(Stored data entries)
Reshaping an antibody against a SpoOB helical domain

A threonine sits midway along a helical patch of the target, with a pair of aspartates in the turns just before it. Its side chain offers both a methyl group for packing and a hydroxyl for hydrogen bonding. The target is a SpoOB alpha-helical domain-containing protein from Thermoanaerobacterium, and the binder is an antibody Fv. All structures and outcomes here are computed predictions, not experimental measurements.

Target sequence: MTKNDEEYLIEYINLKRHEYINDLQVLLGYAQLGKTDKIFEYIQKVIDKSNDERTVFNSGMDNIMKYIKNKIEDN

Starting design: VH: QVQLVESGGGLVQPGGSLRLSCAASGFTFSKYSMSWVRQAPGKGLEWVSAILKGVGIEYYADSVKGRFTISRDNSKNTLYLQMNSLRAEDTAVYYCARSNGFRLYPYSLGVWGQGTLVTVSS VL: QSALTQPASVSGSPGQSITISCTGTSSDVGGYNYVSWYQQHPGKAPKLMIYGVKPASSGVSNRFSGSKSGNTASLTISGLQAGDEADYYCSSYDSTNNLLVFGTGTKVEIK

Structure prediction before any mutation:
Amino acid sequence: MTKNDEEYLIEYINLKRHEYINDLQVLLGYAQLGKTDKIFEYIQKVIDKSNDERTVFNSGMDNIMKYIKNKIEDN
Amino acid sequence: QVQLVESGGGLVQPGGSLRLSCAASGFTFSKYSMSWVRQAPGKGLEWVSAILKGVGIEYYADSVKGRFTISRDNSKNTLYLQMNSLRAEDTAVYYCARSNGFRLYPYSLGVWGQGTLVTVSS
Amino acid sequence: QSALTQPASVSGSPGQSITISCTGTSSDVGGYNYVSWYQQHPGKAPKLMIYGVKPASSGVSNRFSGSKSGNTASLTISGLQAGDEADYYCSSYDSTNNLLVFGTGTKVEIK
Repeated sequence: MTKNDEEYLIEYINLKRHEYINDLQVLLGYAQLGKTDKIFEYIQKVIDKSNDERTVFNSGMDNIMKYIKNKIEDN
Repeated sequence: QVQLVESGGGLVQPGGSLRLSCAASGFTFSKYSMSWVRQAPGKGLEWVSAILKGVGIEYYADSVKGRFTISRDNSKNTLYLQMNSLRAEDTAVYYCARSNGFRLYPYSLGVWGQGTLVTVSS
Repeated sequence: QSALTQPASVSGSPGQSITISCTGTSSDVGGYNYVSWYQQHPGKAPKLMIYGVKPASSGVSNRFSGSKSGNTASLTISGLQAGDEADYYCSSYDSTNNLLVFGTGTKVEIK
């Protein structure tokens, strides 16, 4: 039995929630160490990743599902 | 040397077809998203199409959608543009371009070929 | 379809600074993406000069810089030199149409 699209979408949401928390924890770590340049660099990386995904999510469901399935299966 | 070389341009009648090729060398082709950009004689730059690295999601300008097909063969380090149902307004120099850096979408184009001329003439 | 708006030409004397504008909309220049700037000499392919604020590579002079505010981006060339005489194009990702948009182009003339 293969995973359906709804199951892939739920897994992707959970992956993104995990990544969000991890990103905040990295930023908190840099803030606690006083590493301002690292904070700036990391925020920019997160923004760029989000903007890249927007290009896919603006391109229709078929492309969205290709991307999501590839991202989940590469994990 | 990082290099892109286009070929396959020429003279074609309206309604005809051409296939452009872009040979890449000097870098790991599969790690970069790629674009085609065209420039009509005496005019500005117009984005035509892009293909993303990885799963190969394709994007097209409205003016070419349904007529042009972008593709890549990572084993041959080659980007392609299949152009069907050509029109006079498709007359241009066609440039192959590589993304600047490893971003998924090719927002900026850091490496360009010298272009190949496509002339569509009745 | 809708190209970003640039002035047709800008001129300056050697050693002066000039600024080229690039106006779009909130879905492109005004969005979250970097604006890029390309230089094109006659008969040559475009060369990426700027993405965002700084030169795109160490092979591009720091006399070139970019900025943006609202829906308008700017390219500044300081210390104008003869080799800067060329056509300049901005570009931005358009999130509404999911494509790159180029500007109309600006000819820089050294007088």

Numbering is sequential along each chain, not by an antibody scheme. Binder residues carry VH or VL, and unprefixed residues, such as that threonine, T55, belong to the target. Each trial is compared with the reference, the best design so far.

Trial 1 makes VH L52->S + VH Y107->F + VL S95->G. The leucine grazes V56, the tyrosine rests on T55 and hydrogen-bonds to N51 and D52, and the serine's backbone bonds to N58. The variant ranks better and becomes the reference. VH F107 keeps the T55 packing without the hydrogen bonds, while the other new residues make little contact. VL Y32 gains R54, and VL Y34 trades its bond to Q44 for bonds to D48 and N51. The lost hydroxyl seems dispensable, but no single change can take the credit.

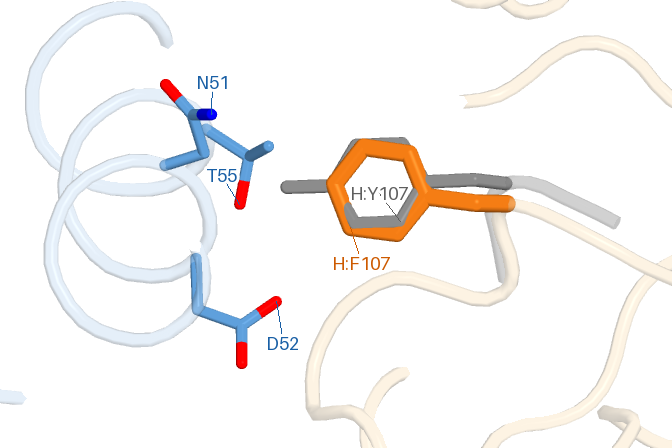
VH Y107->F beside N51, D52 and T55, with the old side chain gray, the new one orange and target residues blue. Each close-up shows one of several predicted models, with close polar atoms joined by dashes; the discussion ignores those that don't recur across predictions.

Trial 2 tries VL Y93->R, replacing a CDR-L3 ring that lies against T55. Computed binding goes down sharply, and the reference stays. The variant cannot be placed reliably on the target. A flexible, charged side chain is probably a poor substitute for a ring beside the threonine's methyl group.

* _Task objective_: All of the entries above need to be repeated exactly, minus the pictures.

* _Final answer_:
Reshaping an antibody against a SpoOB helical domain

A threonine sits midway along a helical patch of the target, with a pair of aspartates in the turns just before it. Its side chain offers both a methyl group for packing and a hydroxyl for hydrogen bonding. The target is a SpoOB alpha-helical domain-containing protein from Thermoanaerobacterium, and the binder is an antibody Fv. All structures and outcomes here are computed predictions, not experimental measurements.

Target sequence: MTKNDEEYLIEYINLKRHEYINDLQVLLGYAQLGKTDKIFEYIQKVIDKSNDERTVFNSGMDNIMKYIKNKIEDN

Starting design: VH: QVQLVESGGGLVQPGGSLRLSCAASGFTFSKYSMSWVRQAPGKGLEWVSAILKGVGIEYYADSVKGRFTISRDNSKNTLYLQMNSLRAEDTAVYYCARSNGFRLYPYSLGVWGQGTLVTVSS VL: QSALTQPASVSGSPGQSITISCTGTSSDVGGYNYVSWYQQHPGKAPKLMIYGVKPASSGVSNRFSGSKSGNTASLTISGLQAGDEADYYCSSYDSTNNLLVFGTGTKVEIK

Structure prediction before any mutation:
Amino acid sequence: MTKNDEEYLIEYINLKRHEYINDLQVLLGYAQLGKTDKIFEYIQKVIDKSNDERTVFNSGMDNIMKYIKNKIEDN
Amino acid sequence: QVQLVESGGGLVQPGGSLRLSCAASGFTFSKYSMSWVRQAPGKGLEWVSAILKGVGIEYYADSVKGRFTISRDNSKNTLYLQMNSLRAEDTAVYYCARSNGFRLYPYSLGVWGQGTLVTVSS
Amino acid sequence: QSALTQPASVSGSPGQSITISCTGTSSDVGGYNYVSWYQQHPGKAPKLMIYGVKPASSGVSNRFSGSKSGNTASLTISGLQAGDEADYYCSSYDSTNNLLVFGTGTKVEIK
Repeated sequence: MTKNDEEYLIEYINLKRHEYINDLQVLLGYAQLGKTDKIFEYIQKVIDKSNDERTVFNSGMDNIMKYIKNKIEDN
Repeated sequence: QVQLVESGGGLVQPGGSLRLSCAASGFTFSKYSMSWVRQAPGKGLEWVSAILKGVGIEYYADSVKGRFTISRDNSKNTLYLQMNSLRAEDTAVYYCARSNGFRLYPYSLGVWGQGTLVTVSS
Repeated sequence: QSALTQPASVSGSPGQSITISCTGTSSDVGGYNYVSWYQQHPGKAPKLMIYGVKPASSGVSNRFSGSKSGNTASLTISGLQAGDEADYYCSSYDSTNNLLVFGTGTKVEIK
């Protein structure tokens, strides 16, 4: 039995929630160490990743599902 | 040397077809998203199409959608543009371009070929 | 379809600074993406000069810089030199149409 699209979408949401928390924890770590340049660099990386995904999510469901399935299966 | 070389341009009648090729060398082709950009004689730059690295999601300008097909063969380090149902307004120099850096979408184009001329003439 | 708006030409004397504008909309220049700037000499392919604020590579002079505010981006060339005489194009990702948009182009003339 293969995973359906709804199951892939739920897994992707959970992956993104995990990544969000991890990103905040990295930023908190840099803030606690006083590493301002690292904070700036990391925020920019997160923004760029989000903007890249927007290009896919603006391109229709078929492309969205290709991307999501590839991202989940590469994990 | 990082290099892109286009070929396959020429003279074609309206309604005809051409296939452009872009040979890449000097870098790991599969790690970069790629674009085609065209420039009509005496005019500005117009984005035509892009293909993303990885799963190969394709994007097209409205003016070419349904007529042009972008593709890549990572084993041959080659980007392609299949152009069907050509029109006079498709007359241009066609440039192959590589993304600047490893971003998924090719927002900026850091490496360009010298272009190949496509002339569509009745 | 809708190209970003640039002035047709800008001129300056050697050693002066000039600024080229690039106006779009909130879905492109005004969005979250970097604006890029390309230089094109006659008969040559475009060369990426700027993405965002700084030169795109160490092979591009720091006399070139970019900025943006609202829906308008700017390219500044300081210390104008003869080799800067060329056509300049901005570009931005358009999130509404999911494509790159180029500007109309600006000819820089050294007088």

Numbering is sequential along each chain, not by an antibody scheme. Binder residues carry VH or VL, and unprefixed residues, such as that threonine, T55, belong to the target. Each trial is compared with the reference, the best design so far.

Trial 1 makes VH L52->S + VH Y107->F + VL S95->G. The leucine grazes V56, the tyrosine rests on T55 and hydrogen-bonds to N51 and D52, and the serine's backbone bonds to N58. The variant ranks better and becomes the reference. VH F107 keeps the T55 packing without the hydrogen bonds, while the other new residues make little contact. VL Y32 gains R54, and VL Y34 trades its bond to Q44 for bonds to D48 and N51. The lost hydroxyl seems dispensable, but no single change can take the credit.

VH Y107->F beside N51, D52 and T55, with the old side chain gray, the new one orange and target residues blue. Each close-up shows one of several predicted models, with close polar atoms joined by dashes; the discussion ignores those that don't recur across predictions.

Trial 2 tries VL Y93->R, replacing a CDR-L3 ring that lies against T55. Computed binding goes down sharply, and the reference stays. The variant cannot be placed reliably on the target. A flexible, charged side chain is probably a poor substitute for a ring beside the threonine's methyl group.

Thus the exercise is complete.